* [Material for this exercise]
★ ★ ★
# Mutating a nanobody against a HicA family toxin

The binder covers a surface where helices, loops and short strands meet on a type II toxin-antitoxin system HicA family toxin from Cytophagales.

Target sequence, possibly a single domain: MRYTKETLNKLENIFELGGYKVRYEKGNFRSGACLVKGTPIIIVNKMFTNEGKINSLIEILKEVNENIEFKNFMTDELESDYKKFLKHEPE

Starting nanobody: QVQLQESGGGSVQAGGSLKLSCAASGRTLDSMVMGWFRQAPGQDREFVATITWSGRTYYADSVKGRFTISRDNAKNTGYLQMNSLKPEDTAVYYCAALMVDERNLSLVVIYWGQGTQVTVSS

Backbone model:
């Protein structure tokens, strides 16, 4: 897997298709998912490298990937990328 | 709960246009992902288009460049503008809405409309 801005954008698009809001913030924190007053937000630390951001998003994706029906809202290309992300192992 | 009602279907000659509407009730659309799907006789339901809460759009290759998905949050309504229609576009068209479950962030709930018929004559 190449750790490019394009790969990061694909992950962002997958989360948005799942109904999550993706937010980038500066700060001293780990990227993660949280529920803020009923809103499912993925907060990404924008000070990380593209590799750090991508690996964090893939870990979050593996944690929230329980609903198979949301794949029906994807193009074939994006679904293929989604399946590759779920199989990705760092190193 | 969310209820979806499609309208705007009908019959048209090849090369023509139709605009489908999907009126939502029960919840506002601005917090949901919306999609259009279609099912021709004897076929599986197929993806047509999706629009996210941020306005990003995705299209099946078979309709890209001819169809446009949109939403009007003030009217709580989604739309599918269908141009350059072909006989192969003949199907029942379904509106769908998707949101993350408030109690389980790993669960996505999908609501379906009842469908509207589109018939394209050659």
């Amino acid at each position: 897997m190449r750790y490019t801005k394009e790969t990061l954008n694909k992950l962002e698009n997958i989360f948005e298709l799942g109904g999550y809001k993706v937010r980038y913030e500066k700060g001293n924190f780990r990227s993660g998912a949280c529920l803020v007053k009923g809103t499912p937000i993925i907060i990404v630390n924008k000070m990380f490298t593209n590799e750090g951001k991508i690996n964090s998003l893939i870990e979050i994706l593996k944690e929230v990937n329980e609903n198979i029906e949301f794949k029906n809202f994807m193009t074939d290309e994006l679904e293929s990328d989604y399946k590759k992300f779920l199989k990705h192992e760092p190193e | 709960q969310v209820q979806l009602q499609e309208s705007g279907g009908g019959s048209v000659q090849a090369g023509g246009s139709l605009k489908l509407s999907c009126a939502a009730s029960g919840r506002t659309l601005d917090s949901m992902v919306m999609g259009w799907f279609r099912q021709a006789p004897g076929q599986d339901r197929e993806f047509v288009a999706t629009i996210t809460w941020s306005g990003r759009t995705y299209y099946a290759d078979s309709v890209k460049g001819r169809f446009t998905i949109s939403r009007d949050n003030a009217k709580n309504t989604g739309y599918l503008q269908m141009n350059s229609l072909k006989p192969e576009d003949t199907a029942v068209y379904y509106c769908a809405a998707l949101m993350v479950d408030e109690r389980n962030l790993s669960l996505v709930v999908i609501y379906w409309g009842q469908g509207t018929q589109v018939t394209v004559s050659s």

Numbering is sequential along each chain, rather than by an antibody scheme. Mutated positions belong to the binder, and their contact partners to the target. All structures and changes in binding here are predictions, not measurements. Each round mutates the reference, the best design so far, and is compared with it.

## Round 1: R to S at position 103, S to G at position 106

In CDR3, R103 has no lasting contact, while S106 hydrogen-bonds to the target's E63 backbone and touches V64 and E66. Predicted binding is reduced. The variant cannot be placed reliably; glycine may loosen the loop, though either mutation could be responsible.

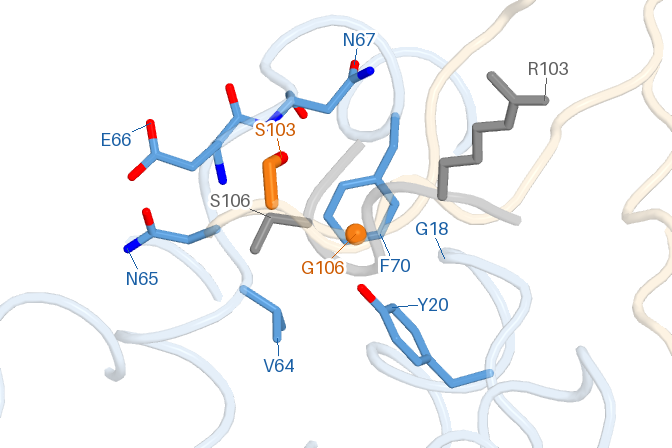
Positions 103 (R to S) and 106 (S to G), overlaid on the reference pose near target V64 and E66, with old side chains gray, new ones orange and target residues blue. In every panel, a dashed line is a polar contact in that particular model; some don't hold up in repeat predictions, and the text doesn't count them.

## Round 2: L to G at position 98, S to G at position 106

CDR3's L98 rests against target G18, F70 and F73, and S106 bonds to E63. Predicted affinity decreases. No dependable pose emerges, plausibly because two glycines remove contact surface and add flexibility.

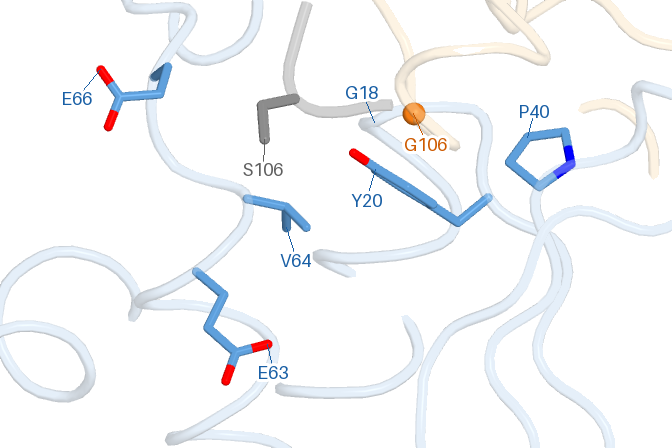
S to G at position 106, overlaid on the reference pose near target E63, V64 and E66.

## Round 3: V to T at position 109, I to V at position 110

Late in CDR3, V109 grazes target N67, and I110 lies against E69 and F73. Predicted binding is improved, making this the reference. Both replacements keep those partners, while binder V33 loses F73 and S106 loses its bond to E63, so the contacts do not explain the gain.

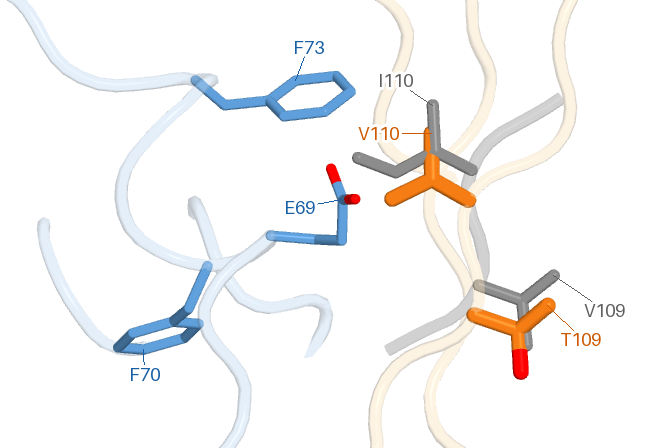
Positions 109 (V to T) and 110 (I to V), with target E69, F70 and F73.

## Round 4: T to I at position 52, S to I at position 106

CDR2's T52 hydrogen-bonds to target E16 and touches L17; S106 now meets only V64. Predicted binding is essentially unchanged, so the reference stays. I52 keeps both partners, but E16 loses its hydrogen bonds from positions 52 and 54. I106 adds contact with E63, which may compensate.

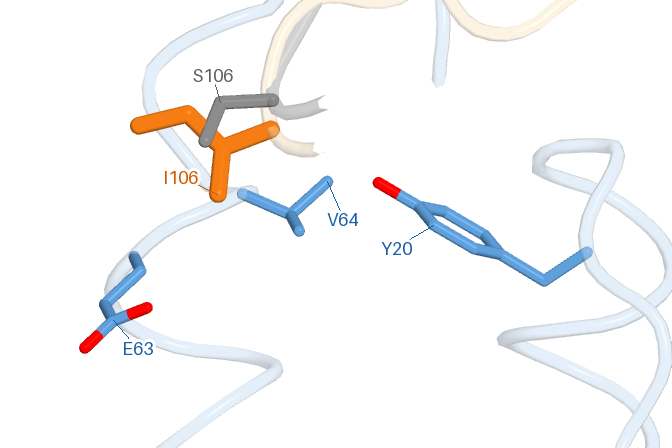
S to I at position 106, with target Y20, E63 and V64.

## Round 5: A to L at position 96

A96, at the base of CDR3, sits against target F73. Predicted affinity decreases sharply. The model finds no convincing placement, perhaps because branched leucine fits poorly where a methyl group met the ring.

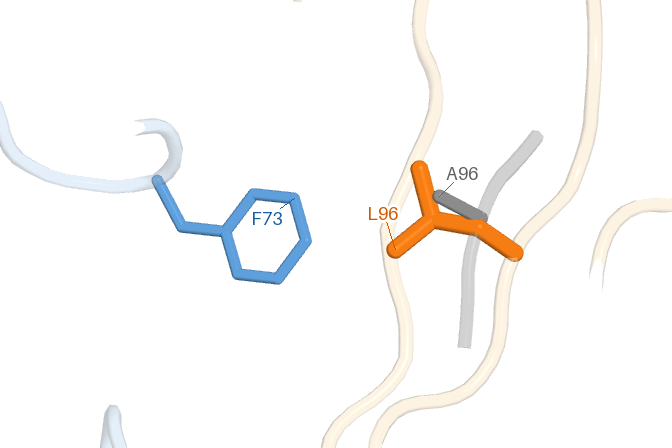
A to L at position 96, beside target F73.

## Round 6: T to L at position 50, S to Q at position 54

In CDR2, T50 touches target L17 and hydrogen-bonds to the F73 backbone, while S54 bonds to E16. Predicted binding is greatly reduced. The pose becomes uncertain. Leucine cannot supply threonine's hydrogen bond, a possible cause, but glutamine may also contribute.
★ ★ ★
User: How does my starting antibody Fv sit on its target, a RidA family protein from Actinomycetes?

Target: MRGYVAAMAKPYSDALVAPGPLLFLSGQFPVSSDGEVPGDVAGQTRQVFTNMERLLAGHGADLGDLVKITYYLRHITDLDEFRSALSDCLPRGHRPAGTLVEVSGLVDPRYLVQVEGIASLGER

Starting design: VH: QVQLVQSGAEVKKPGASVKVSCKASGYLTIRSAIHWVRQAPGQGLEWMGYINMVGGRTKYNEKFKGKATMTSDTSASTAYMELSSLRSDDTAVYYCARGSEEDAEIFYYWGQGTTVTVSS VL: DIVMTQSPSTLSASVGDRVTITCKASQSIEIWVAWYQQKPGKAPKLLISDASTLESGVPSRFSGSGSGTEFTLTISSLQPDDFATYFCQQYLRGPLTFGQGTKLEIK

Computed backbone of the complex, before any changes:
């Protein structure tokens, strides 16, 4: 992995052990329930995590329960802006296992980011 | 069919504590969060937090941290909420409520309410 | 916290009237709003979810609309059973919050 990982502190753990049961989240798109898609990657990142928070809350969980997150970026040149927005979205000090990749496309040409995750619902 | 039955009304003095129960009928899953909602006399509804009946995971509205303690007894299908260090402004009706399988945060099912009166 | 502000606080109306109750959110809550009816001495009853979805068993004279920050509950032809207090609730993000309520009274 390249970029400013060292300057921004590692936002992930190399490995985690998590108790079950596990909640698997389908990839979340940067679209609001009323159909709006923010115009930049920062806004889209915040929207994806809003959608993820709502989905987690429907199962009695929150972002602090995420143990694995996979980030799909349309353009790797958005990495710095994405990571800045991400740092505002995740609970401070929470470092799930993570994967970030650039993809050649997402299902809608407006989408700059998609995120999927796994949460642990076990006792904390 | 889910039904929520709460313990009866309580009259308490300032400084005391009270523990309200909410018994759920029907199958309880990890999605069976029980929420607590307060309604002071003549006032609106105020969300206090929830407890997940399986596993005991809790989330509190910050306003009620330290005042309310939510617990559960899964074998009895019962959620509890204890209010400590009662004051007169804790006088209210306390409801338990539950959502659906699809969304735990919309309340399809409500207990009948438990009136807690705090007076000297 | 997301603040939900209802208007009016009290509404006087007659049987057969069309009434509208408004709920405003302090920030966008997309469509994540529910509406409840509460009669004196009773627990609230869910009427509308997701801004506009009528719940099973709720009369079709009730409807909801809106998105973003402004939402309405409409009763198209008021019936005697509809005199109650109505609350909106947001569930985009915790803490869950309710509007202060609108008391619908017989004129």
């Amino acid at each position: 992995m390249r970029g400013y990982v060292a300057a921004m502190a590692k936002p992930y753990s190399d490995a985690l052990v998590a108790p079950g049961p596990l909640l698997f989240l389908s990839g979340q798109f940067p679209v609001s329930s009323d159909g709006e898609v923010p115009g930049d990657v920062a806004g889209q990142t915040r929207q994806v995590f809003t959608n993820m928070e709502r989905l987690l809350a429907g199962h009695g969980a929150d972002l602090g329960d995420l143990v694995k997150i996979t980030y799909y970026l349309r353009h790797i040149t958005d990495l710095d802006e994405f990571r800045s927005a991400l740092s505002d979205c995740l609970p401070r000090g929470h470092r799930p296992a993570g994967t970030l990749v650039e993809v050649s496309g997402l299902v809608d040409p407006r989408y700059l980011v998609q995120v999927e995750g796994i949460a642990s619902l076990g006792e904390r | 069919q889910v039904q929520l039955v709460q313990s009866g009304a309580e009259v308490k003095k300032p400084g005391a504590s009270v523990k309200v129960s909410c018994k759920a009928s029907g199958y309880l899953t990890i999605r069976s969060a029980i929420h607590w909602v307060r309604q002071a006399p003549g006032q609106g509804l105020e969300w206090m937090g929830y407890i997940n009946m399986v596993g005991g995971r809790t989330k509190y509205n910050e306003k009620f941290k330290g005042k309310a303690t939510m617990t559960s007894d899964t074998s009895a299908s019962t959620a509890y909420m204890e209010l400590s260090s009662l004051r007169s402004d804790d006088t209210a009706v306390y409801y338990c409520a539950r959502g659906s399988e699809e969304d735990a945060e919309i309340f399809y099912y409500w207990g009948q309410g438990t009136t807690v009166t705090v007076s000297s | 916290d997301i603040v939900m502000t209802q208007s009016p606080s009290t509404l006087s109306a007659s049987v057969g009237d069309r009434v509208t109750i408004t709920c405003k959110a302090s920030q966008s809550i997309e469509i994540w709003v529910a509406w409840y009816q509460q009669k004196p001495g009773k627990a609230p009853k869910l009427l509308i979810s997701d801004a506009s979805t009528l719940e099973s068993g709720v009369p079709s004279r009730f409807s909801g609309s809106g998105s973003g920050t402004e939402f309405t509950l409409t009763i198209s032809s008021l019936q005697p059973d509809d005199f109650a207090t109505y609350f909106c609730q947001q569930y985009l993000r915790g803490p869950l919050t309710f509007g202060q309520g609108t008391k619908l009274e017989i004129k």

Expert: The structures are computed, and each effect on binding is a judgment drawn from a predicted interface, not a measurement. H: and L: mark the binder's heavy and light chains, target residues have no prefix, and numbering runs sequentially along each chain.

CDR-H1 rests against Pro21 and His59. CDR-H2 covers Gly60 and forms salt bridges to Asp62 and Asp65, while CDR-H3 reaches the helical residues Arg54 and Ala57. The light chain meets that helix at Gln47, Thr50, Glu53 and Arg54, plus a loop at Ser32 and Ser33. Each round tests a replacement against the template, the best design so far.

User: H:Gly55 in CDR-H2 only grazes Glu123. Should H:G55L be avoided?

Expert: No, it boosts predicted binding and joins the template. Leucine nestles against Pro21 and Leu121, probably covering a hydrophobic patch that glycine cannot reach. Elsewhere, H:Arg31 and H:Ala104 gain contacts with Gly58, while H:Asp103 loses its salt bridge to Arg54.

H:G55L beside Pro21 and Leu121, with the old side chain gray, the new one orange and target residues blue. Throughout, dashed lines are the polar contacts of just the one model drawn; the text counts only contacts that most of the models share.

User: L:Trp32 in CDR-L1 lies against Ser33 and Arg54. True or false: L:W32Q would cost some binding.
★ ★ ★
* [Work instruction] Output exactly the lines above that lie between the line with "## Round 2: L" and the line with "Positions 109 (V", those two lines included, and no pictures.

* [Completed task]
## Round 2: L to G at position 98, S to G at position 106

CDR3's L98 rests against target G18, F70 and F73, and S106 bonds to E63. Predicted affinity decreases. No dependable pose emerges, plausibly because two glycines remove contact surface and add flexibility.

S to G at position 106, overlaid on the reference pose near target E63, V64 and E66.

## Round 3: V to T at position 109, I to V at position 110

Late in CDR3, V109 grazes target N67, and I110 lies against E69 and F73. Predicted binding is improved, making this the reference. Both replacements keep those partners, while binder V33 loses F73 and S106 loses its bond to E63, so the contacts do not explain the gain.

Positions 109 (V to T) and 110 (I to V), with target E69, F70 and F73.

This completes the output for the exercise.